# WHAT THE EXERCISE ASKS:
Every entry should be reproduced precisely, with each picture left out.

═══ AVAILABLE DATA

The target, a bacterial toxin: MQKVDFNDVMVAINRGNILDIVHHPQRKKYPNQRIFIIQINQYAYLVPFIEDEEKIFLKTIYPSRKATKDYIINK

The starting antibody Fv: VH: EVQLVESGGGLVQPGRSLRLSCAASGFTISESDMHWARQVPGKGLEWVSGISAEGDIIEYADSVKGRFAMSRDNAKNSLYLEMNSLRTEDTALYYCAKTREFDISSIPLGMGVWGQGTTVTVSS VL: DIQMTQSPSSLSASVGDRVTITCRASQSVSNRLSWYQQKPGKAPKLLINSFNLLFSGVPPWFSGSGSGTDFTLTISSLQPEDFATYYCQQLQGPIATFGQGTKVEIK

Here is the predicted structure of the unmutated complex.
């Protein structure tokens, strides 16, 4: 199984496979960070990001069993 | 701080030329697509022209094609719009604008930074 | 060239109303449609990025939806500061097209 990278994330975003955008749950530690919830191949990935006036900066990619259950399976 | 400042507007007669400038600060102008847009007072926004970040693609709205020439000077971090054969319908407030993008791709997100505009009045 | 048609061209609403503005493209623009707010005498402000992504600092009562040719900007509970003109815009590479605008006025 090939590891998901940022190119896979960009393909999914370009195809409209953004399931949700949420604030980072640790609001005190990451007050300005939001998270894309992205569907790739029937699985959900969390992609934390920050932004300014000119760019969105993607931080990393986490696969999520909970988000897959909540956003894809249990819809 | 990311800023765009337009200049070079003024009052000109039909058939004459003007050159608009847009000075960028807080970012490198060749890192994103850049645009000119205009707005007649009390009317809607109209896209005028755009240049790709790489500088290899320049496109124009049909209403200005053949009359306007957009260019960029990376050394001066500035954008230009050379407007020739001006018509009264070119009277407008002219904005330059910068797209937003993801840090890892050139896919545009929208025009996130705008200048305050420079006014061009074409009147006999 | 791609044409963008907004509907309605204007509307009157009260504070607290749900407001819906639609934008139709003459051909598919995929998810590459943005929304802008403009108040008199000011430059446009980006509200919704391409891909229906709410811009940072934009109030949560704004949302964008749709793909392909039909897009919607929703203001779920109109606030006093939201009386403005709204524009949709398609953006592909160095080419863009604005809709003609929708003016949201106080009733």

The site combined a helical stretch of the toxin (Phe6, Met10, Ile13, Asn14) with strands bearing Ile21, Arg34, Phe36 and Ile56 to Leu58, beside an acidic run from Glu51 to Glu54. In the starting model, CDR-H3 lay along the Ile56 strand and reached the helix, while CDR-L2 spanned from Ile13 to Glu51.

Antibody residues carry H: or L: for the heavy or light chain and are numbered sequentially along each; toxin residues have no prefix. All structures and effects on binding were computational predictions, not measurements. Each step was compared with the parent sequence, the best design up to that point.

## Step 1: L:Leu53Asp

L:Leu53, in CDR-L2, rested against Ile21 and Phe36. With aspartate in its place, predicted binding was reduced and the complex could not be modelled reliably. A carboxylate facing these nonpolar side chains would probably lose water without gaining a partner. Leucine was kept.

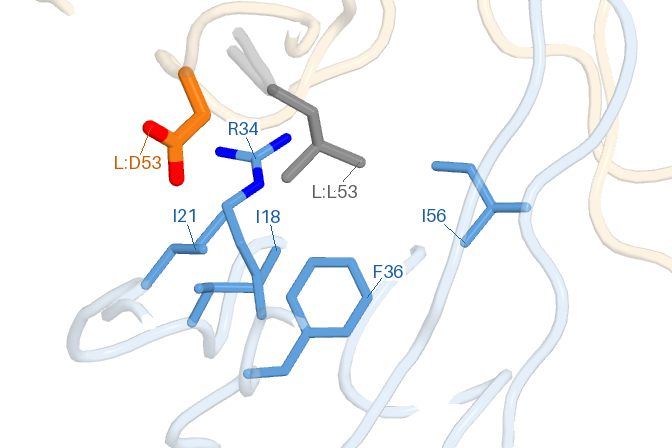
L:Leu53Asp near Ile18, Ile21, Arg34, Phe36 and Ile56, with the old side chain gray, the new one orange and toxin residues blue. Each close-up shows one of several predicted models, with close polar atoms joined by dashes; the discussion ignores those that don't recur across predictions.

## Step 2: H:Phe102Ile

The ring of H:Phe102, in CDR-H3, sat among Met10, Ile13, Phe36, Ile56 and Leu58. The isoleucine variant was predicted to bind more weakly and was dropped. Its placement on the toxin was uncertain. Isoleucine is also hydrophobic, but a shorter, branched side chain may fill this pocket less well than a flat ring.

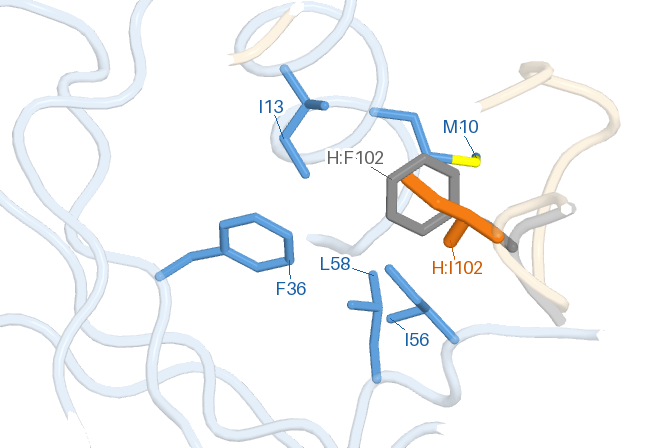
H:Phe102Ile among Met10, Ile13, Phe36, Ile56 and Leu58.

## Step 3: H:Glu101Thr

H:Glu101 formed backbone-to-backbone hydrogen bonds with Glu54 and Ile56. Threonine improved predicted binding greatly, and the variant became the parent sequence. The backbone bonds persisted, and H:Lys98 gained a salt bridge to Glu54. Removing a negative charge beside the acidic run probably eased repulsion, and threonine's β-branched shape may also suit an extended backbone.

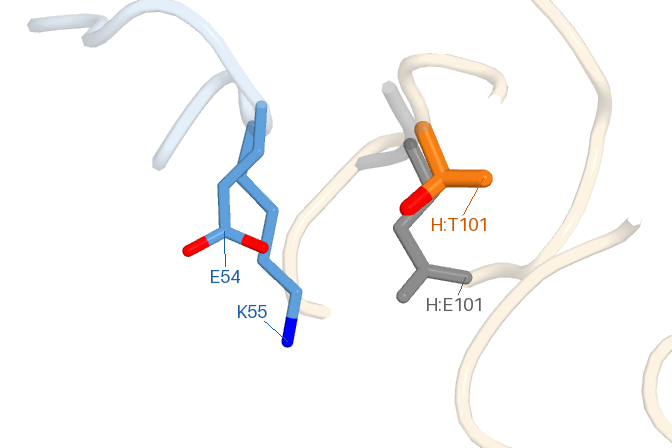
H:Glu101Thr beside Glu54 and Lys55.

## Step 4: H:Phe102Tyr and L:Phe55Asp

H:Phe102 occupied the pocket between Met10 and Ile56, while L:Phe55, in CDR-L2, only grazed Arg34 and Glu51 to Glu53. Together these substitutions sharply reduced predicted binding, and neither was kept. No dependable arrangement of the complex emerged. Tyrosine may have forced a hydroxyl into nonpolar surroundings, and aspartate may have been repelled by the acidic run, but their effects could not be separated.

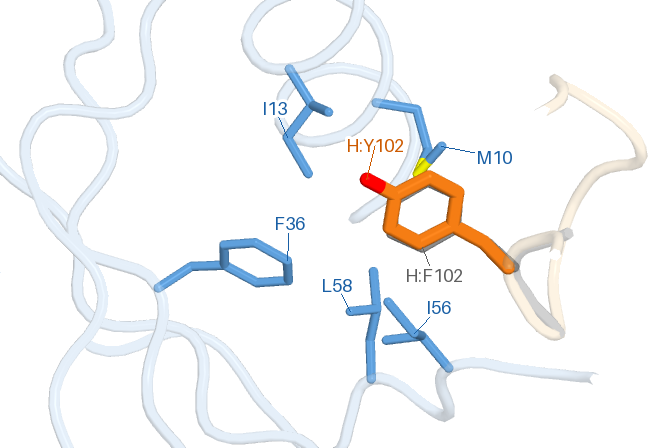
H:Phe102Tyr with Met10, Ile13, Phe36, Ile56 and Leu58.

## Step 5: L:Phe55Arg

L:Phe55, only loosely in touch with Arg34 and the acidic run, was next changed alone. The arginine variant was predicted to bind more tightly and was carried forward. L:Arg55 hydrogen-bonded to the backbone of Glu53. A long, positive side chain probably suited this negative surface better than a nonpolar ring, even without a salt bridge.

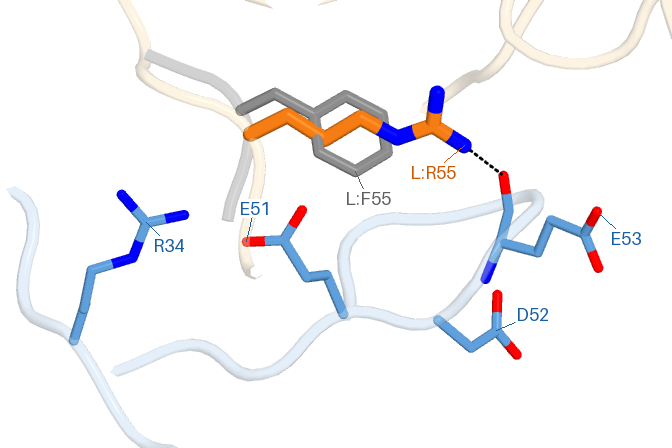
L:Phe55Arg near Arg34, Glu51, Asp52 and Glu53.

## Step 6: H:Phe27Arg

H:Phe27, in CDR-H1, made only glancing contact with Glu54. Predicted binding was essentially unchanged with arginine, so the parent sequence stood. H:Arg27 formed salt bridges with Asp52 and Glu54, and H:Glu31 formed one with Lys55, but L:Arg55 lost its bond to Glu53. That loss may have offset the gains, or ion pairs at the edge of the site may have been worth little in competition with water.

══════

# ANSWER:
The target, a bacterial toxin: MQKVDFNDVMVAINRGNILDIVHHPQRKKYPNQRIFIIQINQYAYLVPFIEDEEKIFLKTIYPSRKATKDYIINK

The starting antibody Fv: VH: EVQLVESGGGLVQPGRSLRLSCAASGFTISESDMHWARQVPGKGLEWVSGISAEGDIIEYADSVKGRFAMSRDNAKNSLYLEMNSLRTEDTALYYCAKTREFDISSIPLGMGVWGQGTTVTVSS VL: DIQMTQSPSSLSASVGDRVTITCRASQSVSNRLSWYQQKPGKAPKLLINSFNLLFSGVPPWFSGSGSGTDFTLTISSLQPEDFATYYCQQLQGPIATFGQGTKVEIK

Here is the predicted structure of the unmutated complex.
């Protein structure tokens, strides 16, 4: 199984496979960070990001069993 | 701080030329697509022209094609719009604008930074 | 060239109303449609990025939806500061097209 990278994330975003955008749950530690919830191949990935006036900066990619259950399976 | 400042507007007669400038600060102008847009007072926004970040693609709205020439000077971090054969319908407030993008791709997100505009009045 | 048609061209609403503005493209623009707010005498402000992504600092009562040719900007509970003109815009590479605008006025 090939590891998901940022190119896979960009393909999914370009195809409209953004399931949700949420604030980072640790609001005190990451007050300005939001998270894309992205569907790739029937699985959900969390992609934390920050932004300014000119760019969105993607931080990393986490696969999520909970988000897959909540956003894809249990819809 | 990311800023765009337009200049070079003024009052000109039909058939004459003007050159608009847009000075960028807080970012490198060749890192994103850049645009000119205009707005007649009390009317809607109209896209005028755009240049790709790489500088290899320049496109124009049909209403200005053949009359306007957009260019960029990376050394001066500035954008230009050379407007020739001006018509009264070119009277407008002219904005330059910068797209937003993801840090890892050139896919545009929208025009996130705008200048305050420079006014061009074409009147006999 | 791609044409963008907004509907309605204007509307009157009260504070607290749900407001819906639609934008139709003459051909598919995929998810590459943005929304802008403009108040008199000011430059446009980006509200919704391409891909229906709410811009940072934009109030949560704004949302964008749709793909392909039909897009919607929703203001779920109109606030006093939201009386403005709204524009949709398609953006592909160095080419863009604005809709003609929708003016949201106080009733």

The site combined a helical stretch of the toxin (Phe6, Met10, Ile13, Asn14) with strands bearing Ile21, Arg34, Phe36 and Ile56 to Leu58, beside an acidic run from Glu51 to Glu54. In the starting model, CDR-H3 lay along the Ile56 strand and reached the helix, while CDR-L2 spanned from Ile13 to Glu51.

Antibody residues carry H: or L: for the heavy or light chain and are numbered sequentially along each; toxin residues have no prefix. All structures and effects on binding were computational predictions, not measurements. Each step was compared with the parent sequence, the best design up to that point.

## Step 1: L:Leu53Asp

L:Leu53, in CDR-L2, rested against Ile21 and Phe36. With aspartate in its place, predicted binding was reduced and the complex could not be modelled reliably. A carboxylate facing these nonpolar side chains would probably lose water without gaining a partner. Leucine was kept.

L:Leu53Asp near Ile18, Ile21, Arg34, Phe36 and Ile56, with the old side chain gray, the new one orange and toxin residues blue. Each close-up shows one of several predicted models, with close polar atoms joined by dashes; the discussion ignores those that don't recur across predictions.

## Step 2: H:Phe102Ile

The ring of H:Phe102, in CDR-H3, sat among Met10, Ile13, Phe36, Ile56 and Leu58. The isoleucine variant was predicted to bind more weakly and was dropped. Its placement on the toxin was uncertain. Isoleucine is also hydrophobic, but a shorter, branched side chain may fill this pocket less well than a flat ring.

H:Phe102Ile among Met10, Ile13, Phe36, Ile56 and Leu58.

## Step 3: H:Glu101Thr

H:Glu101 formed backbone-to-backbone hydrogen bonds with Glu54 and Ile56. Threonine improved predicted binding greatly, and the variant became the parent sequence. The backbone bonds persisted, and H:Lys98 gained a salt bridge to Glu54. Removing a negative charge beside the acidic run probably eased repulsion, and threonine's β-branched shape may also suit an extended backbone.

H:Glu101Thr beside Glu54 and Lys55.

## Step 4: H:Phe102Tyr and L:Phe55Asp

H:Phe102 occupied the pocket between Met10 and Ile56, while L:Phe55, in CDR-L2, only grazed Arg34 and Glu51 to Glu53. Together these substitutions sharply reduced predicted binding, and neither was kept. No dependable arrangement of the complex emerged. Tyrosine may have forced a hydroxyl into nonpolar surroundings, and aspartate may have been repelled by the acidic run, but their effects could not be separated.

H:Phe102Tyr with Met10, Ile13, Phe36, Ile56 and Leu58.

## Step 5: L:Phe55Arg

L:Phe55, only loosely in touch with Arg34 and the acidic run, was next changed alone. The arginine variant was predicted to bind more tightly and was carried forward. L:Arg55 hydrogen-bonded to the backbone of Glu53. A long, positive side chain probably suited this negative surface better than a nonpolar ring, even without a salt bridge.

L:Phe55Arg near Arg34, Glu51, Asp52 and Glu53.

## Step 6: H:Phe27Arg

H:Phe27, in CDR-H1, made only glancing contact with Glu54. Predicted binding was essentially unchanged with arginine, so the parent sequence stood. H:Arg27 formed salt bridges with Asp52 and Glu54, and H:Glu31 formed one with Lys55, but L:Arg55 lost its bond to Glu53. That loss may have offset the gains, or ion pairs at the edge of the site may have been worth little in competition with water.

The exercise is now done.